### Material for this exercise
= Beginning of Section =

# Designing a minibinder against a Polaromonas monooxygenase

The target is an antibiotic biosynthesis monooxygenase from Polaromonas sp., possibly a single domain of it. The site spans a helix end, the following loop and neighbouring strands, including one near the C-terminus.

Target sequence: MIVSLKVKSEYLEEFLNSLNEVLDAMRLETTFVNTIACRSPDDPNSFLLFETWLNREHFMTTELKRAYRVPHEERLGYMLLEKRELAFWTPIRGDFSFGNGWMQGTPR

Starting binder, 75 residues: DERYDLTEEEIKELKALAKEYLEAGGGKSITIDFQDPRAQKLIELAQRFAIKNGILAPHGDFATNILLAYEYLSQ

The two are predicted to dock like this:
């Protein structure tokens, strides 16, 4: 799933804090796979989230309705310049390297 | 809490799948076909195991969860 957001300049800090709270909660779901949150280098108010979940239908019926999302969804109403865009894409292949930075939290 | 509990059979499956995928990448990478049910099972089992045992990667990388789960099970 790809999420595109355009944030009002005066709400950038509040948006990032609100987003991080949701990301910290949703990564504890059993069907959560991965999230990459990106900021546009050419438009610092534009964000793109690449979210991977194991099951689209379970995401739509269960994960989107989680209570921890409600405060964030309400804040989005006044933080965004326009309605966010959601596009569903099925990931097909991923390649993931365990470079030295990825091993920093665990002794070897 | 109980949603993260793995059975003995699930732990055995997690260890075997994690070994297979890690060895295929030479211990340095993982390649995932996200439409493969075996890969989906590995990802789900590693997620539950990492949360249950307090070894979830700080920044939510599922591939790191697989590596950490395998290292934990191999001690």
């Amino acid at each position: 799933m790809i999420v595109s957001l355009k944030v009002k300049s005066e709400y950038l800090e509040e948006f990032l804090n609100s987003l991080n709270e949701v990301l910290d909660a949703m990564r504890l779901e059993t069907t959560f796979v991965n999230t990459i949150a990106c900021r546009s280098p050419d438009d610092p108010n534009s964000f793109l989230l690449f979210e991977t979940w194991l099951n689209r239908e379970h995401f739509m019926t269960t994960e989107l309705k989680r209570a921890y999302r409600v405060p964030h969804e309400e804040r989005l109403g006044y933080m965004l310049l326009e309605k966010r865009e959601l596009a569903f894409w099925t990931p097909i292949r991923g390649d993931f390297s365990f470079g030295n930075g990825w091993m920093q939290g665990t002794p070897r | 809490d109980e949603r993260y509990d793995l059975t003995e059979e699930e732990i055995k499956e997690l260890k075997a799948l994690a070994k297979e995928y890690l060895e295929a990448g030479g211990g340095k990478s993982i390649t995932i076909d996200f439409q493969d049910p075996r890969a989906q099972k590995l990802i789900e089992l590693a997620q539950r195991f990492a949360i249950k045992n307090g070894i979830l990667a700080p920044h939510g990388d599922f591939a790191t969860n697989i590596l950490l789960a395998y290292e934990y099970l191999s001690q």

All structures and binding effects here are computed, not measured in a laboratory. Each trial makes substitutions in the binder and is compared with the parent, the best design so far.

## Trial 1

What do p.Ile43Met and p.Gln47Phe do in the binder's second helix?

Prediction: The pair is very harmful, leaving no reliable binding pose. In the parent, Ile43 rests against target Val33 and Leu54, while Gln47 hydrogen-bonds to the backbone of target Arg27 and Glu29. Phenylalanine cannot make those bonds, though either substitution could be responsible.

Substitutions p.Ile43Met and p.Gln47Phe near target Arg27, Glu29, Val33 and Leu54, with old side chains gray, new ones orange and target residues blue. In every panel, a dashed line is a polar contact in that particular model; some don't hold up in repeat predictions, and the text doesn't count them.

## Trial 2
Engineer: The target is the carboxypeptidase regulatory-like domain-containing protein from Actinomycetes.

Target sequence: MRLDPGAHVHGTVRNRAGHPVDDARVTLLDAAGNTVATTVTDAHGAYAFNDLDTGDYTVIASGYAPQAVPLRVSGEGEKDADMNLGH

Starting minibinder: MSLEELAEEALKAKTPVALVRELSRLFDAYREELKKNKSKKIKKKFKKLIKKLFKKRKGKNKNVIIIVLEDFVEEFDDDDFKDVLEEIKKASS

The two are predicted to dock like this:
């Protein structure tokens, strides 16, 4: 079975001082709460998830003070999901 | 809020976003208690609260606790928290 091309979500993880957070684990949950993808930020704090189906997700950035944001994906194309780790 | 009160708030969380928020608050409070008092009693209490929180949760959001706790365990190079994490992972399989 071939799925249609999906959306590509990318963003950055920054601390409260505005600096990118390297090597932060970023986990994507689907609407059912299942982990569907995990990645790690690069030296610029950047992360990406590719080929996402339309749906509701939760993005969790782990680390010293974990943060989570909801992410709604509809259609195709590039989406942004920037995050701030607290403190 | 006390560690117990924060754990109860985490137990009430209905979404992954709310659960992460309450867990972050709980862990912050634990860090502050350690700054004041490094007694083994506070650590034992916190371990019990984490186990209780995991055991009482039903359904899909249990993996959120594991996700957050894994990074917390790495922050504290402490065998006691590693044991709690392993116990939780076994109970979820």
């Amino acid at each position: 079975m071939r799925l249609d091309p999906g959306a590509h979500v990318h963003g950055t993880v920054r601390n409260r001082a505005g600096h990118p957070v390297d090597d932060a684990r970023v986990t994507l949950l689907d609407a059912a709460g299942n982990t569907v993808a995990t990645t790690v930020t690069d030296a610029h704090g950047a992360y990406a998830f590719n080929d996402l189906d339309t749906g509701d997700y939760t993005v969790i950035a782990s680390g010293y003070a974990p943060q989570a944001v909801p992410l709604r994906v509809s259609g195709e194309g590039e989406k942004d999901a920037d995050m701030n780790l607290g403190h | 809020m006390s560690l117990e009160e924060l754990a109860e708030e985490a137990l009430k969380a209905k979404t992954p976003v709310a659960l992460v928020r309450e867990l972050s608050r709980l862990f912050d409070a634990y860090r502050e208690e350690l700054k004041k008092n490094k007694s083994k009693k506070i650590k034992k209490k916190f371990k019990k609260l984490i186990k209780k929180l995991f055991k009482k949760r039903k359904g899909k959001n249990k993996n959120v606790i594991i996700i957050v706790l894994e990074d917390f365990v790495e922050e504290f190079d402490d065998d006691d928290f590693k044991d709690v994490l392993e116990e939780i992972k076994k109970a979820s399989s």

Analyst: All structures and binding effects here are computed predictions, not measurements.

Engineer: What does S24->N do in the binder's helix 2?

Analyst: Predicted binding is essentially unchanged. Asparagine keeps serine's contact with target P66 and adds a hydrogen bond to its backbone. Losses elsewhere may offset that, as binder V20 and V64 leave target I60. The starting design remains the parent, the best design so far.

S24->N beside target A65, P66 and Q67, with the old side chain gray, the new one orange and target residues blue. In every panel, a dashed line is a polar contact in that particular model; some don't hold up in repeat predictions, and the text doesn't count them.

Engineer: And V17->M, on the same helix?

= End of Section =
= Beginning of Section =

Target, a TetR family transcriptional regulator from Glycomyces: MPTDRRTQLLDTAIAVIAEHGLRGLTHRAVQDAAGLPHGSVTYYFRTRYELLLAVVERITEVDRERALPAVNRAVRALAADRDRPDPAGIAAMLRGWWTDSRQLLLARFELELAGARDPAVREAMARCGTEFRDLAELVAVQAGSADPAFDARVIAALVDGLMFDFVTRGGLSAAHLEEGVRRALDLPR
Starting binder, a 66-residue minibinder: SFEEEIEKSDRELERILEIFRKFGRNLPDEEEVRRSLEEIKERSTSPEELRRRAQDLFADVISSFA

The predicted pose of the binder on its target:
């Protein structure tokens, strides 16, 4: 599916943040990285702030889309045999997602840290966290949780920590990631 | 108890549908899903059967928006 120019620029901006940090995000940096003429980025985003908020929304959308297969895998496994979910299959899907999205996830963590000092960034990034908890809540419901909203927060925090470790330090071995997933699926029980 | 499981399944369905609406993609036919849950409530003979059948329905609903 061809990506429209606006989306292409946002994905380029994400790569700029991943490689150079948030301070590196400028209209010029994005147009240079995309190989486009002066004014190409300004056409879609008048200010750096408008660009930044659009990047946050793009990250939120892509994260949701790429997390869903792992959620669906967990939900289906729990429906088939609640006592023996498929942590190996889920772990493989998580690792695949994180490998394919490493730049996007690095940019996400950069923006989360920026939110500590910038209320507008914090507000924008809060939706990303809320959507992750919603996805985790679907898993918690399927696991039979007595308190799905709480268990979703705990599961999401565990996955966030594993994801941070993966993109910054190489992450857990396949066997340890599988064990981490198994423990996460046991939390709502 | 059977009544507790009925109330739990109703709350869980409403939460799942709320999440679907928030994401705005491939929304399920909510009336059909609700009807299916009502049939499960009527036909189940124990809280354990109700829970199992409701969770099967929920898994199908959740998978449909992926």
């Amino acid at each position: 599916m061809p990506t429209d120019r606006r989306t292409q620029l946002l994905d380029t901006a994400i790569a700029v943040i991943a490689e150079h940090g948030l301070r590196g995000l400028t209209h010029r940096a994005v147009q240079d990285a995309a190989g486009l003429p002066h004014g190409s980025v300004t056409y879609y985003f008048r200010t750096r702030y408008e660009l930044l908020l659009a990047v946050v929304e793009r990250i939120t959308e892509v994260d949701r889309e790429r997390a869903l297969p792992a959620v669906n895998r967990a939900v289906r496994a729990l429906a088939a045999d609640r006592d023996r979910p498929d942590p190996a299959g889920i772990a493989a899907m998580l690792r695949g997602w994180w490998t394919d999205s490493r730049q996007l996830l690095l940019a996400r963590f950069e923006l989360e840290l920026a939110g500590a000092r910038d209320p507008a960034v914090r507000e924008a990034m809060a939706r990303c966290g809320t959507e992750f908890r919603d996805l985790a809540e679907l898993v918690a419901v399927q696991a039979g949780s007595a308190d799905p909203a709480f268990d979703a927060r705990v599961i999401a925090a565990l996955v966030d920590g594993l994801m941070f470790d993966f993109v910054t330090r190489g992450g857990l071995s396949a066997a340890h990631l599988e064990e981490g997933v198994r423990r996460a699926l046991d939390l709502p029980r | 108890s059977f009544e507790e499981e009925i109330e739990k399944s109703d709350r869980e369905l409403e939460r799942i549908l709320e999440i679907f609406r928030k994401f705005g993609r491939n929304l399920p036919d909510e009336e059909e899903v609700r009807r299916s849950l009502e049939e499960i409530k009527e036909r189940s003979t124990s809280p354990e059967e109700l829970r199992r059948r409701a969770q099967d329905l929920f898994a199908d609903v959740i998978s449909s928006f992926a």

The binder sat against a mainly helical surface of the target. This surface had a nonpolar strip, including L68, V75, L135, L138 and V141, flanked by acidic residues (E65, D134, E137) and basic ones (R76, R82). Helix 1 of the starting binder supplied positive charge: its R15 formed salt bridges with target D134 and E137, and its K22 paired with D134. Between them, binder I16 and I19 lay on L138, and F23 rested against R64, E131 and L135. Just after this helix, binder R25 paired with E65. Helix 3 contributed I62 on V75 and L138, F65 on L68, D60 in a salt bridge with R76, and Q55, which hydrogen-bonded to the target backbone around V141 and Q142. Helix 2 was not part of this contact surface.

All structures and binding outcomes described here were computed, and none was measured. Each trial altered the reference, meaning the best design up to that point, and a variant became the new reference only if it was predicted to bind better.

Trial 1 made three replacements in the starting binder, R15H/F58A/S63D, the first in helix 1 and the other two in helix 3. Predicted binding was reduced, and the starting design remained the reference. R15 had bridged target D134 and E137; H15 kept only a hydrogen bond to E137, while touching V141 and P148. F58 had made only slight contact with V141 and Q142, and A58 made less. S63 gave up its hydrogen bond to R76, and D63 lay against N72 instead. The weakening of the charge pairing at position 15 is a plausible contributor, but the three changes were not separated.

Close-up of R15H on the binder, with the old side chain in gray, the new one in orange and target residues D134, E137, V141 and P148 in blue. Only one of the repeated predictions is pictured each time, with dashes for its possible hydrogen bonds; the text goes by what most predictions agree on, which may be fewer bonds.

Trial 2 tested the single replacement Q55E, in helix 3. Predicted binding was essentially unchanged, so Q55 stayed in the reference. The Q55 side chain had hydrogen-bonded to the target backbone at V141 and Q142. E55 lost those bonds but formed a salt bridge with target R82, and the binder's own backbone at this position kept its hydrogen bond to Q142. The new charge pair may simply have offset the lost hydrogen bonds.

= End of Section =

Copy every line of the listing that contains the word "minibinder".

# Designing a minibinder against a Polaromonas monooxygenase
Starting minibinder: MSLEELAEEALKAKTPVALVRELSRLFDAYREELKKNKSKKIKKKFKKLIKKLFKKRKGKNKNVIIIVLEDFVEEFDDDDFKDVLEEIKKASS
Starting binder, a 66-residue minibinder: SFEEEIEKSDRELERILEIFRKFGRNLPDEEEVRRSLEEIKERSTSPEELRRRAQDLFADVISSFA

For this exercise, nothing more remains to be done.